Soria, la ciudad que respira historia y, al parecer, también humo de polietileno. La noche del pasado jueves, la calle Santa Clara se sumó al ya ilustre listado de escenarios donde el mobiliario urbano decide, espontáneamente, transformarse en una hoguera purificadora. Un contenedor, con la discreción que le caracteriza, decidió que su ciclo de vida útil había terminado y optó por una salida dramática, digna de un final de temporada de Netflix.
Hasta el lugar de los hechos, con la celeridad de quien ya tiene el GPS programado para estos menesteres, se desplazó una dotación de nuestros valientes bomberos. No solo sofocaron el ímpetu ígneo del recipiente, sino que, con una previsión digna de elogio, enfriaron un vehículo cercano. Porque en Soria, no solo los contenedores tienen derecho a una muerte digna; los coches aparcados también merecen no ser víctimas colaterales de este peculiar fenómeno pirotécnico.
La Cronología del Fuego Amigo: Un Patrón que Calienta los Ánimos (y el Presupuesto)
Lo que para el forastero podría parecer un incidente aislado, para el soriano de pro es ya una tradición, casi un rito de paso. El último “artista” en manifestarse fue en Navidades, en la calle Cortes de Soria, en el mismo barrio, demostrando que el espíritu navideño también puede ser… inflamable. Pero la cosa viene de lejos, de tan lejos que ya casi podemos hablar de una efeméride anual.
- Diciembre de 2023: Una oleada de incendios que, en apenas una semana, dejó siete unidades calcinadas. ¿Un preludio? ¿Un ensayo general?
- Mayo de 2025: Diez contenedores menos en dos semanas. La primavera soriana, además de la floración, trae consigo la combustión espontánea de plásticos.
- Febrero de 2026: El último capítulo en Santa Clara. La saga continúa, con más suspense que un capítulo de Juego de Tronos.
Análisis Profundo: ¿Pirómanos o Críticos de Arte Moderno?

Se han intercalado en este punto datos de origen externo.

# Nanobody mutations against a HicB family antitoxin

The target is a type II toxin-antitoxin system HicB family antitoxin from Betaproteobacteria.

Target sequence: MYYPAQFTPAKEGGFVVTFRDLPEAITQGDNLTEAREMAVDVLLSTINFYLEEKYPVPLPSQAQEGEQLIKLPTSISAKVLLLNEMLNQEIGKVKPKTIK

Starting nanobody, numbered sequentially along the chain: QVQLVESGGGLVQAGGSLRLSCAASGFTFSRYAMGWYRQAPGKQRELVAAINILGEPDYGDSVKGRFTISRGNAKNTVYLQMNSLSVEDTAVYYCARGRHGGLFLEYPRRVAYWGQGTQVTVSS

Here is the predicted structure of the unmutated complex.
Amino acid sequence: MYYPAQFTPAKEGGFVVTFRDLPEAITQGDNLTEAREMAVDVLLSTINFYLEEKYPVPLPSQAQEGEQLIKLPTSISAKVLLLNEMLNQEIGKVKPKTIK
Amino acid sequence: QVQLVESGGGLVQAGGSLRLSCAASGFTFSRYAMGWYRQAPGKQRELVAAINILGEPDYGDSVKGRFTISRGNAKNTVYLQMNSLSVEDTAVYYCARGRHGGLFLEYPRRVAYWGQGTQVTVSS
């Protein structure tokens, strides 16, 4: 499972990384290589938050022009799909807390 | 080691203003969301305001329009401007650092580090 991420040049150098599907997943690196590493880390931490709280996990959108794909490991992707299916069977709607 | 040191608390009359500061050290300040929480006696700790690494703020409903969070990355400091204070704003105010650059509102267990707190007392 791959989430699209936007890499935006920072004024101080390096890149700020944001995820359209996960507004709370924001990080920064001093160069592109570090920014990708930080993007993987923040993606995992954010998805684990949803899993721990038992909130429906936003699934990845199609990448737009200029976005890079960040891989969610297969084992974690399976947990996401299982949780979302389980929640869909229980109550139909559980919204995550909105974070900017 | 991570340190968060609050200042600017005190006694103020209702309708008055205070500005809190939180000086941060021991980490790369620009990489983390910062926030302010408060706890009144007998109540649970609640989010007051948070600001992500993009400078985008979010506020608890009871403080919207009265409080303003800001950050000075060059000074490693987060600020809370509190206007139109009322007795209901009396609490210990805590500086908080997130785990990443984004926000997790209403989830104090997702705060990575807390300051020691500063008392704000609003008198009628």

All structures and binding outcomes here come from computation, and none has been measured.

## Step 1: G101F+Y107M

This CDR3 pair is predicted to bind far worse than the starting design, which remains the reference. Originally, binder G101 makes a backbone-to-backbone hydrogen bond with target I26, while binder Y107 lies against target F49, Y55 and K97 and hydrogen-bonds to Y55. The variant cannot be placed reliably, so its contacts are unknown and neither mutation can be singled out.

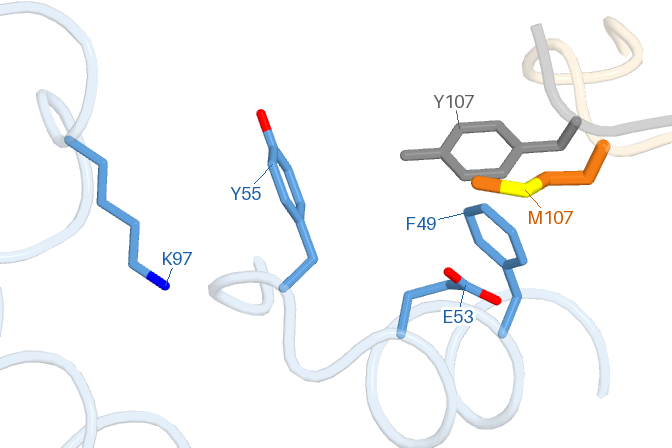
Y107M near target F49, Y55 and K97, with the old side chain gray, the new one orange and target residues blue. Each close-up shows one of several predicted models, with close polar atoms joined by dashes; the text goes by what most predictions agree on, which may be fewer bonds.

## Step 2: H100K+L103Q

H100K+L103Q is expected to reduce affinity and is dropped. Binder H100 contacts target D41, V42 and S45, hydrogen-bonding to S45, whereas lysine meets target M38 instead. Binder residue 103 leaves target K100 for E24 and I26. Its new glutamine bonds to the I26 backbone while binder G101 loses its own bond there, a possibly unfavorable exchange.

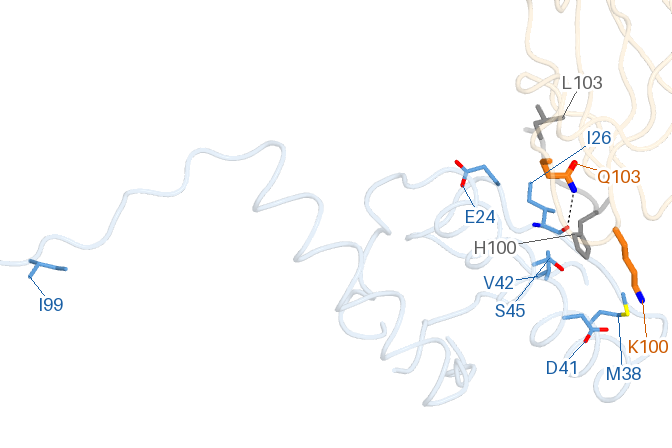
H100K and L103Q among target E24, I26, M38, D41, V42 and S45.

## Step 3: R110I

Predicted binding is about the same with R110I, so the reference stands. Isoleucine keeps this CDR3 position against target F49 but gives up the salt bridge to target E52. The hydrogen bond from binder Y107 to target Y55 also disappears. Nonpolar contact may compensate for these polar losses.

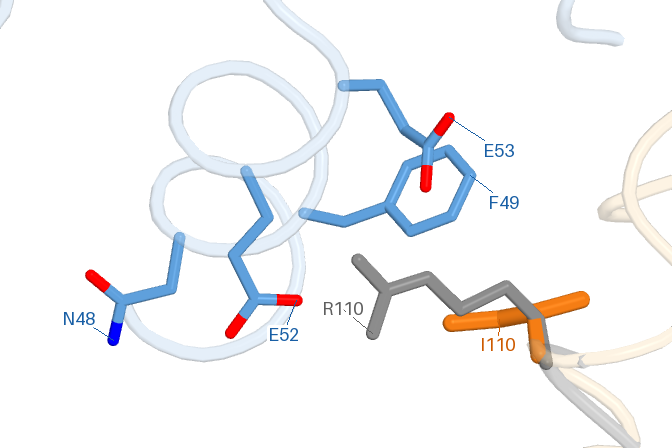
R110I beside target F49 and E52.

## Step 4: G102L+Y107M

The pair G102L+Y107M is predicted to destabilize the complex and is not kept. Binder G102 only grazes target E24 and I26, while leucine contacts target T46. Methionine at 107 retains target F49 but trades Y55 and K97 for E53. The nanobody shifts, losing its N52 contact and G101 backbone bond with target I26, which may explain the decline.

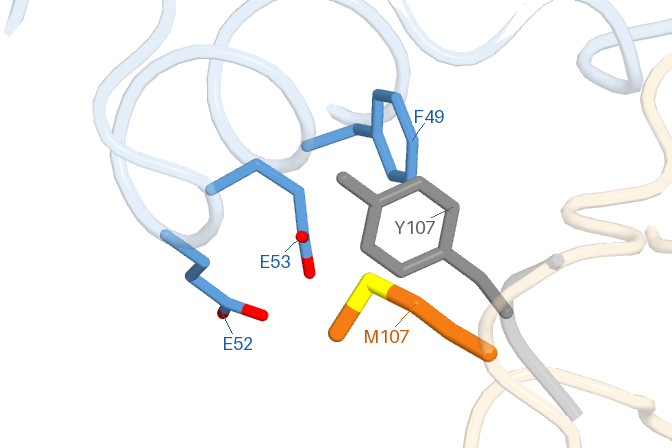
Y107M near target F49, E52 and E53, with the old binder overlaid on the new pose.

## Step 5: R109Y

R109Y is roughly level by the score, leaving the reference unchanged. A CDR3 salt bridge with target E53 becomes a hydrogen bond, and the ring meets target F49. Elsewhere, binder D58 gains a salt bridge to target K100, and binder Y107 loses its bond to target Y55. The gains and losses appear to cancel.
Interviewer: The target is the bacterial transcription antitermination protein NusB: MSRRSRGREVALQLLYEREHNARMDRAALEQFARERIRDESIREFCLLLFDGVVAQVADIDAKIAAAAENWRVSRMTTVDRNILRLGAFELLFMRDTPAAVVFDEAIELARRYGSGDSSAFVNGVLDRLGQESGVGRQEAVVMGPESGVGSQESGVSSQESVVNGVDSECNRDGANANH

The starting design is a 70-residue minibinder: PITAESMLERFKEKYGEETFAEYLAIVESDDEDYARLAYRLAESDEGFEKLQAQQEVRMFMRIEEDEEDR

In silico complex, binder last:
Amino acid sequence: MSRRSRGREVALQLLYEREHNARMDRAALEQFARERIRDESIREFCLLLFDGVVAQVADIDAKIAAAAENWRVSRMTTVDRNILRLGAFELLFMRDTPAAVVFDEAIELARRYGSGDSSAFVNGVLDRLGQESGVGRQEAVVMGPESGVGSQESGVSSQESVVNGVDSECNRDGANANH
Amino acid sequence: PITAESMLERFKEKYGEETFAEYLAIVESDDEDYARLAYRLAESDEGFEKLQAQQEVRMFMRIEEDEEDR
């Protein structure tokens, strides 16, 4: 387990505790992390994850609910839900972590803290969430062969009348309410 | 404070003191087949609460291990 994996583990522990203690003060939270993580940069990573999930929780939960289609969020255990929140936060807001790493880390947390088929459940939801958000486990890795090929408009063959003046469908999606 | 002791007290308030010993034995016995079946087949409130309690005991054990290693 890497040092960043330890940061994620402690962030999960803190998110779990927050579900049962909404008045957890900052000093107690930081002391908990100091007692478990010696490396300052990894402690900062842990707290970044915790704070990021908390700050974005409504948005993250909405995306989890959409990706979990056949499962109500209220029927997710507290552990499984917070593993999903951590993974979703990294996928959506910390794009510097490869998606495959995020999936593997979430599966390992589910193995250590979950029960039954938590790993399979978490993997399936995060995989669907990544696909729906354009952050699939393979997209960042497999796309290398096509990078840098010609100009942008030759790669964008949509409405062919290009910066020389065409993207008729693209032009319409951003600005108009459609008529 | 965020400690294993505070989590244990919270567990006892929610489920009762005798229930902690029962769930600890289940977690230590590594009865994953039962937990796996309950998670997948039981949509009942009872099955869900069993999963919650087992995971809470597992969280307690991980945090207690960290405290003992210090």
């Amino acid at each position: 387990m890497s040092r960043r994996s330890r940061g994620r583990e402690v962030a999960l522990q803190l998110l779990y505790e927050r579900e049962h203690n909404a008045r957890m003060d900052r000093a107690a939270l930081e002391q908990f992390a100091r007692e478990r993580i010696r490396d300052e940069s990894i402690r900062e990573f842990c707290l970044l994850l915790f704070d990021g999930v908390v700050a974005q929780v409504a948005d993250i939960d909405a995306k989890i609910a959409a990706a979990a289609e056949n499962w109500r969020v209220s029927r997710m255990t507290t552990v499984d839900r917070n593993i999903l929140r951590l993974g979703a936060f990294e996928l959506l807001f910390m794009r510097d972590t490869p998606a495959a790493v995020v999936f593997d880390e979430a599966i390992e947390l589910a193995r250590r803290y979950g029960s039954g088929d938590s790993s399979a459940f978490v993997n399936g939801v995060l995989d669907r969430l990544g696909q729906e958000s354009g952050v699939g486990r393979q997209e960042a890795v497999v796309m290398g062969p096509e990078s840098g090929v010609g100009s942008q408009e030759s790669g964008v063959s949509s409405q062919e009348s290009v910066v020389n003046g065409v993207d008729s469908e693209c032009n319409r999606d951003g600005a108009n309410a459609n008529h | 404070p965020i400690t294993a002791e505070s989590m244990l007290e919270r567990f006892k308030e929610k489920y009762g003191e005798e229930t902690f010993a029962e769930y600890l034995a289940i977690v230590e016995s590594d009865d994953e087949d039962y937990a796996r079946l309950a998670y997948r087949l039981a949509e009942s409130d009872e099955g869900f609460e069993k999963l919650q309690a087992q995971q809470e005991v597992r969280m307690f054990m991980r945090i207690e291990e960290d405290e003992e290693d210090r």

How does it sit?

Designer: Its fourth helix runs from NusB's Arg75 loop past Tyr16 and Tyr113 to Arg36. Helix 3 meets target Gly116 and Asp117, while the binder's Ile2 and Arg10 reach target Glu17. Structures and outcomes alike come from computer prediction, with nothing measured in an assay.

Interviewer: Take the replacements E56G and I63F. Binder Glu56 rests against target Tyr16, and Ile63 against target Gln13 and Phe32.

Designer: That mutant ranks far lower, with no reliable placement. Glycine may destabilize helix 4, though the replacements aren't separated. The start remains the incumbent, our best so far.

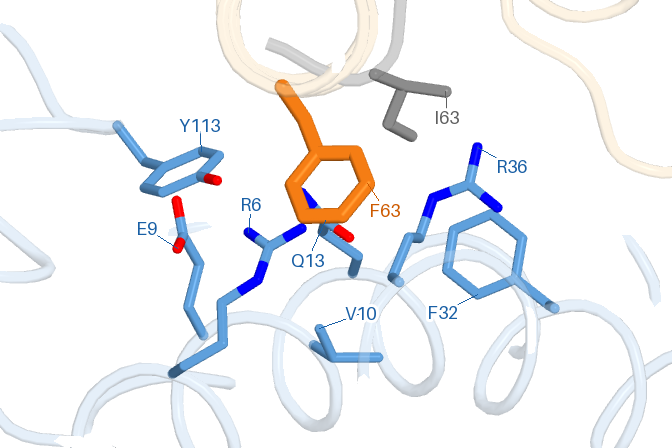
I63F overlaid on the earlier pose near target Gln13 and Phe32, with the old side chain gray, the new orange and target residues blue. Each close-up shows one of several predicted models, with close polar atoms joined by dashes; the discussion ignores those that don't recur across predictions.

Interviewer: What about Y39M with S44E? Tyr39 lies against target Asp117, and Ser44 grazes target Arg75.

Cada contenedor que decide inmolarse le cuesta a las arcas municipales la friolera de 1.000 euros. Mil euros por unidad. Si hacemos cuentas, la ciudad de Soria ha invertido en los últimos dos años una pequeña fortuna en lo que algunos ya denominan “arte efímero de combustión”. ¿Es esto vandalismo? ¿O acaso estamos ante una vanguardia artística incomprendida, donde el lienzo es el asfalto y la pintura son las llamas? Quizás los pirómanos sorianos son, en realidad, performers que buscan denunciar la obsolescencia programada o la falta de conciencia ecológica, a su manera, claro.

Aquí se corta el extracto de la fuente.